When engine outputs reached astronomical levels in 1986 – the BMW engine is widely believed to have topped out at 1044kW – the FIA moved to rein in manufacturers, firstly by limiting boost in 1987, then by banning turbocharging at the end of 1988. It was a short-lived era, just 11 years, but it changed F1 forever. And now, it’s back. In less than a fortnight we will finally witness the second-coming of turbochargers in Formula 1.

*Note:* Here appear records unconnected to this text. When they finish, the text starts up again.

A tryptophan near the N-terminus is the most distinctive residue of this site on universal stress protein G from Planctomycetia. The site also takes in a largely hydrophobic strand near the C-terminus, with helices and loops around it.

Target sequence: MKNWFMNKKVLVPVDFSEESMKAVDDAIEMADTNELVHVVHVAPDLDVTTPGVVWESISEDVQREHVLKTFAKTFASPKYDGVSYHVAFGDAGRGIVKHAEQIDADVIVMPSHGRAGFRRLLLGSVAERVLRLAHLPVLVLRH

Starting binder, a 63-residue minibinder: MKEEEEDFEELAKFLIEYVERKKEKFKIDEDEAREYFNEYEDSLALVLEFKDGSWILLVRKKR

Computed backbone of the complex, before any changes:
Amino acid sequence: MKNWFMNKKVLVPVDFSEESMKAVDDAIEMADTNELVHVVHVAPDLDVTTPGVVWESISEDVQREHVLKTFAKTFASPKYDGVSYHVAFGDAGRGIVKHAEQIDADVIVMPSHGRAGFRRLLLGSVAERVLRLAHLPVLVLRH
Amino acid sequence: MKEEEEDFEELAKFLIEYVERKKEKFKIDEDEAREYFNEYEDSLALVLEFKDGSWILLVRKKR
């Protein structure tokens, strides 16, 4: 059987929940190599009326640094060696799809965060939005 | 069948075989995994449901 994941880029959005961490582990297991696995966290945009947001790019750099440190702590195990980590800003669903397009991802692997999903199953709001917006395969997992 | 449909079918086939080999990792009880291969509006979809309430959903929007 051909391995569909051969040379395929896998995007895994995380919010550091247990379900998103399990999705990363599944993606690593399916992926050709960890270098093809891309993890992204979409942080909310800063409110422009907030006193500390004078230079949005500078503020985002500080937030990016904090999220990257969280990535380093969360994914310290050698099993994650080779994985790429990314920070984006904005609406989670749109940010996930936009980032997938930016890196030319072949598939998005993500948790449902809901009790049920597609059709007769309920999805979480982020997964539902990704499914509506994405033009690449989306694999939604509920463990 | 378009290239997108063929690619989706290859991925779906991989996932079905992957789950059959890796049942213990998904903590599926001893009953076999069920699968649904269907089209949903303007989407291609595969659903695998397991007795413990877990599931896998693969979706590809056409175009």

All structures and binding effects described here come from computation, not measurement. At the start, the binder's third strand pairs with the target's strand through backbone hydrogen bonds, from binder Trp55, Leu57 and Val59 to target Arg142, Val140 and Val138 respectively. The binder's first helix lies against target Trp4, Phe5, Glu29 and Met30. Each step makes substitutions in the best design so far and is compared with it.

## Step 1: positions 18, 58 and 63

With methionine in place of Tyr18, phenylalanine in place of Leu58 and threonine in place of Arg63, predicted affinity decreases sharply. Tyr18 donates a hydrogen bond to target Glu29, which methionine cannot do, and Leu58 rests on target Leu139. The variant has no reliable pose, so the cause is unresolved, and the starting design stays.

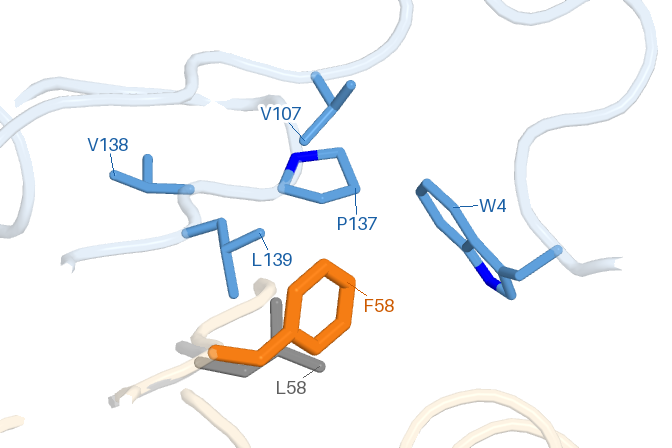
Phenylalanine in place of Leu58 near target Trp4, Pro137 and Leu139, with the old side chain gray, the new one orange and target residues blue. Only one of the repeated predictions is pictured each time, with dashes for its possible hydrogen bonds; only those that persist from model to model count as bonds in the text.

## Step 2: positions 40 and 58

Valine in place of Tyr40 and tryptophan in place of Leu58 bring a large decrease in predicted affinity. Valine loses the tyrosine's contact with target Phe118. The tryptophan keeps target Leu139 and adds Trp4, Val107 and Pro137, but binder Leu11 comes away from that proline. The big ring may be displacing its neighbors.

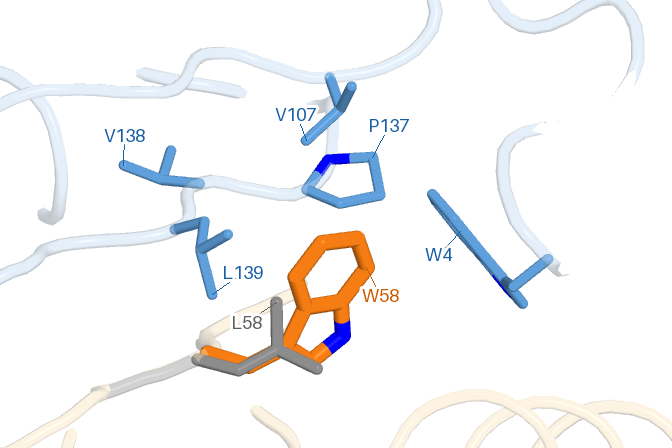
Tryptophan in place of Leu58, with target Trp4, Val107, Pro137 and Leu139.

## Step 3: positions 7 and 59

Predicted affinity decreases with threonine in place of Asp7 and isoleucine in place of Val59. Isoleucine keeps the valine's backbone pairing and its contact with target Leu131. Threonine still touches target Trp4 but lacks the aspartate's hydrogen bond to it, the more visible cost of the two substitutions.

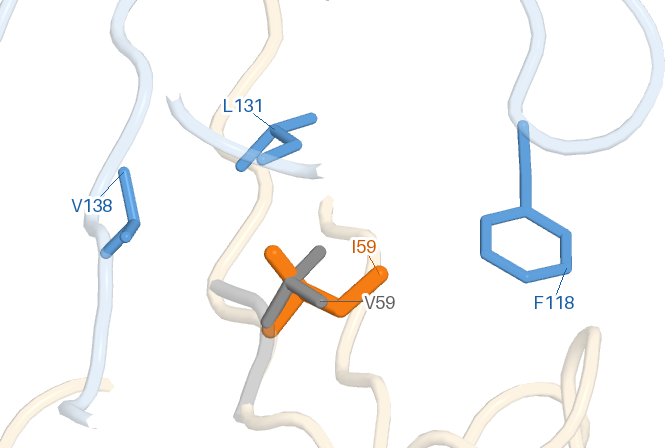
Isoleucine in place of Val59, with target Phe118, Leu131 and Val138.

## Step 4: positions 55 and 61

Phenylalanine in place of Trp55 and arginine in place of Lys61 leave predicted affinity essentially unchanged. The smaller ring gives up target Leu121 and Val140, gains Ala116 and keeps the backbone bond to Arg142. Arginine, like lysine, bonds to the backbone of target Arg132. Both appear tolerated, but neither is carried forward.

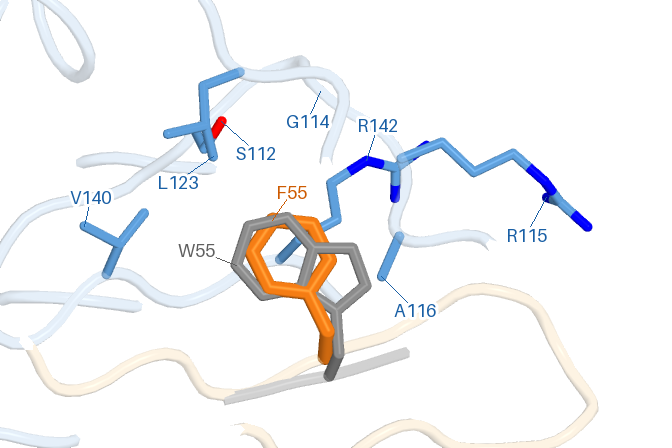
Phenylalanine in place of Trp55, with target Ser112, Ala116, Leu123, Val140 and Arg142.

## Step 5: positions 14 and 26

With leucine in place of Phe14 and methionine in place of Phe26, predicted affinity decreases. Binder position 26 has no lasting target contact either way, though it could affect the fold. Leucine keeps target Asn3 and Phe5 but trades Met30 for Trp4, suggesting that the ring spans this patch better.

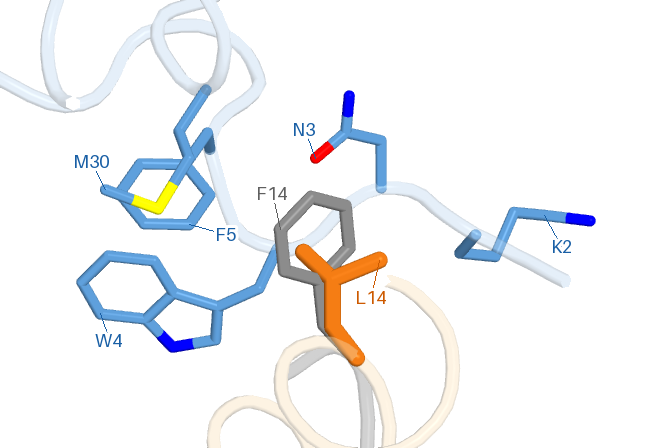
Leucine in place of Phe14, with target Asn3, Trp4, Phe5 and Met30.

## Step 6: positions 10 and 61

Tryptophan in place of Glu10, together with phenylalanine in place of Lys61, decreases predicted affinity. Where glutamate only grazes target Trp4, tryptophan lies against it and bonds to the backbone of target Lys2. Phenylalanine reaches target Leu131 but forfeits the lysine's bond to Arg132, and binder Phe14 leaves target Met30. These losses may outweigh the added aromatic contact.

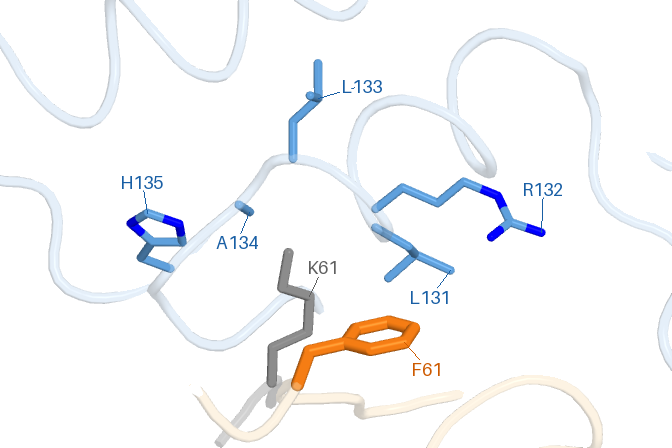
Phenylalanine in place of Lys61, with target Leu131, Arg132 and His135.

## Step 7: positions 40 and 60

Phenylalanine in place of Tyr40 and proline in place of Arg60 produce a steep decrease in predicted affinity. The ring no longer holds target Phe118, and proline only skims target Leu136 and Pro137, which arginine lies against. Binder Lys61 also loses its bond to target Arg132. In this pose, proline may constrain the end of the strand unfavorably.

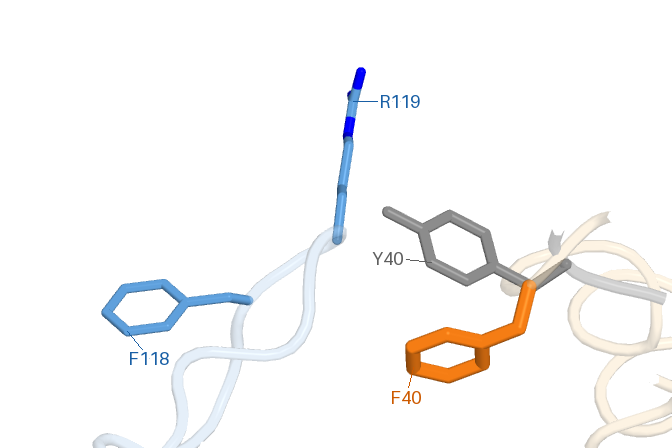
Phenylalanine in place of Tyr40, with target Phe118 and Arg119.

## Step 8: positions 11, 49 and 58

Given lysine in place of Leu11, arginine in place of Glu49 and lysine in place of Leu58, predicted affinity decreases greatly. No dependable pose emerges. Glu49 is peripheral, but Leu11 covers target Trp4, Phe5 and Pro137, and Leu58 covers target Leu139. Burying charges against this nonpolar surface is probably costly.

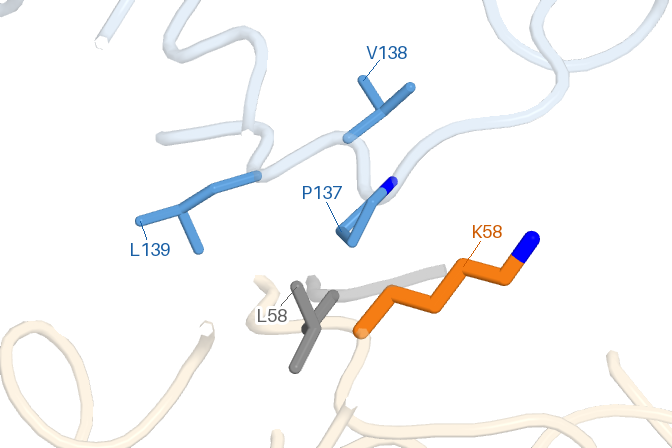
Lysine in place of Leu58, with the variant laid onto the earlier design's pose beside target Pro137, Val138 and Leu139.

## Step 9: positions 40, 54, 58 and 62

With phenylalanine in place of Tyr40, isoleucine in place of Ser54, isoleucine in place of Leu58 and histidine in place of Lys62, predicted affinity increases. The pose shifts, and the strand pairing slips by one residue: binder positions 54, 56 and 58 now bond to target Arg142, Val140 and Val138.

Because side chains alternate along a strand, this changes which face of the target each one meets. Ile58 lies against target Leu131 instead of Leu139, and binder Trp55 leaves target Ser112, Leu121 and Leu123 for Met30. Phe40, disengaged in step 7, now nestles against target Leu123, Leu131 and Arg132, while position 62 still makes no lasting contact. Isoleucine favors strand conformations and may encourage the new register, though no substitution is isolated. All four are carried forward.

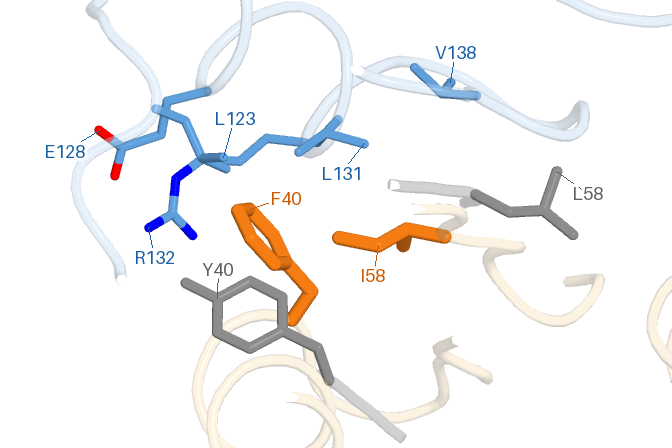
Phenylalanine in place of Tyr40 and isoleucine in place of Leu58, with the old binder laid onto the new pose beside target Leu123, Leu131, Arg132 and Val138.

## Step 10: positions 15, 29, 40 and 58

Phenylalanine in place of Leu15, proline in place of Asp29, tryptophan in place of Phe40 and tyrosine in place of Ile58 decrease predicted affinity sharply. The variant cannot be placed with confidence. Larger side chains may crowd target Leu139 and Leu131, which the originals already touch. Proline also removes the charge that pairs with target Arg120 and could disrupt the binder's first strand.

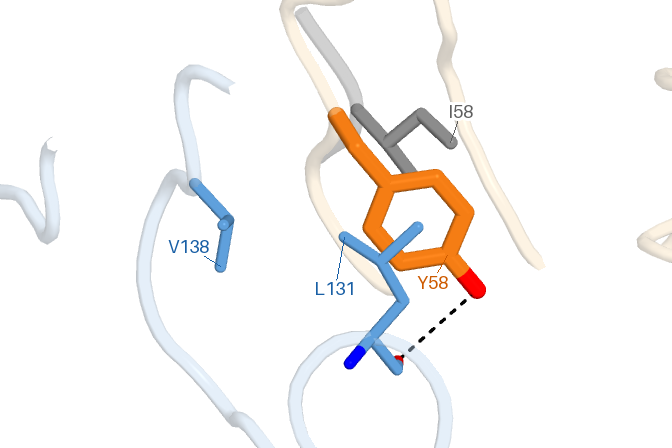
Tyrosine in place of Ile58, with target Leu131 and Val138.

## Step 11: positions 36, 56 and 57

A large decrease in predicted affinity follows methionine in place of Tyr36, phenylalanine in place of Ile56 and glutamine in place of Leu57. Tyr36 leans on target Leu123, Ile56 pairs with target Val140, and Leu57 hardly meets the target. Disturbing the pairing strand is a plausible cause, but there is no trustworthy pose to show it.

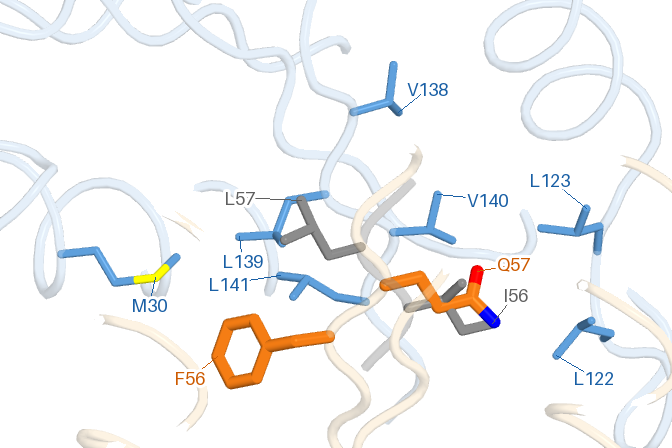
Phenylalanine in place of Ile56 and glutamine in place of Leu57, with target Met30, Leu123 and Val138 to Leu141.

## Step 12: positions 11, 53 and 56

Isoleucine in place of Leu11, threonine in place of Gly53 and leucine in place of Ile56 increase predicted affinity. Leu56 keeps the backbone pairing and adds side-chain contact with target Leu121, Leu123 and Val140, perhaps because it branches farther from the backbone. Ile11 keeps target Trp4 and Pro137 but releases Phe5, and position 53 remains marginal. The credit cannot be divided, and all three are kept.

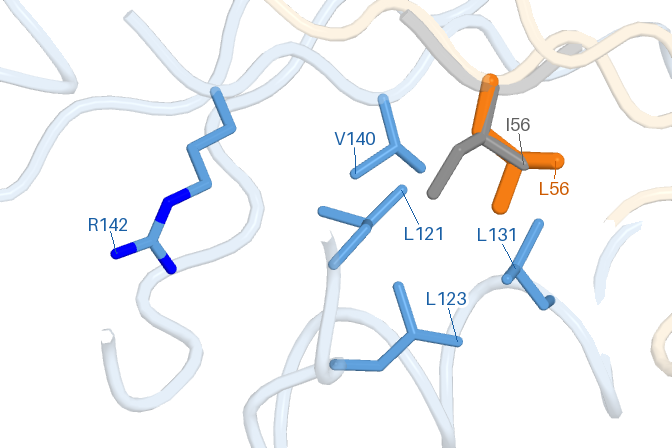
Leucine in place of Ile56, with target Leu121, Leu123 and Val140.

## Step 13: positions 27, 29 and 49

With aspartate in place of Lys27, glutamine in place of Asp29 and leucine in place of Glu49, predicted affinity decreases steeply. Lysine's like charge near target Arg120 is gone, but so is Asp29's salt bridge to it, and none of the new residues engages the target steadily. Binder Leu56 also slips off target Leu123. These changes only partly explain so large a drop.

In the March issue of MOTOR we explain the return to turbocharging, explore the new technology and relive the fear of the turbo glory days, when men were forged from iron and tamed 1044kW animals.
1977 Renault RS01
The obvious Renault for this list is the RE10, the first turbocharged car to win a grand prix. But for sheer persistence, the RS01 gets my nod. Renault’s doggedness in the face of criticism and outright ridicule defines the Frenchies’ pioneering spirit. The car was co-designed by driver Jean-Pierre Jabouille, who put it on pole just 18 months after its debut, and it changed the face of F1 for the next decade. The RS01 is a worthy hero.
1983 Brabham BMW BT52
Widely regarded as the ‘prettiest’ F1 car ever built, the Gordon Murray-designed BT52 was proof positive that form and function need not be mutually exclusive. Powered by BMW’s M12/13 1.5-litre four-cylinder turbo, the BT52 earned its place in history as the first turbo-powered car to win the world championship. Remarkably, BMW’s F1 monster, which produced up to 671kW in qualifying trim, was based on BMW’s standard 1.4-litre M10 unit, first seen in its road-going cars in 1961. Astonishing.
1985 Lotus Renault 97T
It wasn’t the best car but its simple design, resplendent in its classic black-and-gold John Player Special livery, made it irresistible. Add in a young Ayrton Senna – yet to win a race in F1 – and an icon was born. The 97T was one of the quickest cars on the 1985 F1 grid, with eight pole positions, but what it had in outright speed, it lacked in reliability. At season’s end, the 97T had scored three grand prix victories, one to Elio de Angelis and two to Senna, including his remarkable maiden win in Portugal. That race is enough to assure the 97T legend status.
1986 Benetton BMW B186
Benetton’s first attempt as an F1 constructor will long be remembered for the B186, a car still considered out of this world. With BMW’s M12/13 1.5-litre turbo unit bolted to the back (by now developed to the level of lunacy) the B186 easily topped out in the power stakes, forcing the FIA to change the rules. In qualifying trim, the B186 was reportedly producing around 1044kW, making it regularly the fastest car on the grid (Gerhard Berger clocked a V-max of 351.22km at Monza, F1’s fastest track). Reliability problems hampered its underlying speed but Berger did score one victory in Mexico. The win was a first for Berger, a first for Benetton and the last for BMW as an engine supplier in the turbo era.
1988 McLaren Honda MP4/4
The marriage of the Steve Nichols and Gordon Murray-designed MP4/4 to Honda’s RA168-E 1.5-litre V6 turbo unit that had just powered Williams to the 1987 world title represents the apogee of F1’s first turbo era. In the hands of Ayrton Senna and Alain Prost, MP4/4s won 15 of that season’s 16 grands prix, making it the most dominant Formual One car ever. Senna won the first of his three world championships, that feat alone enshrining the MP4/4 in the pantheon of F1 greatness.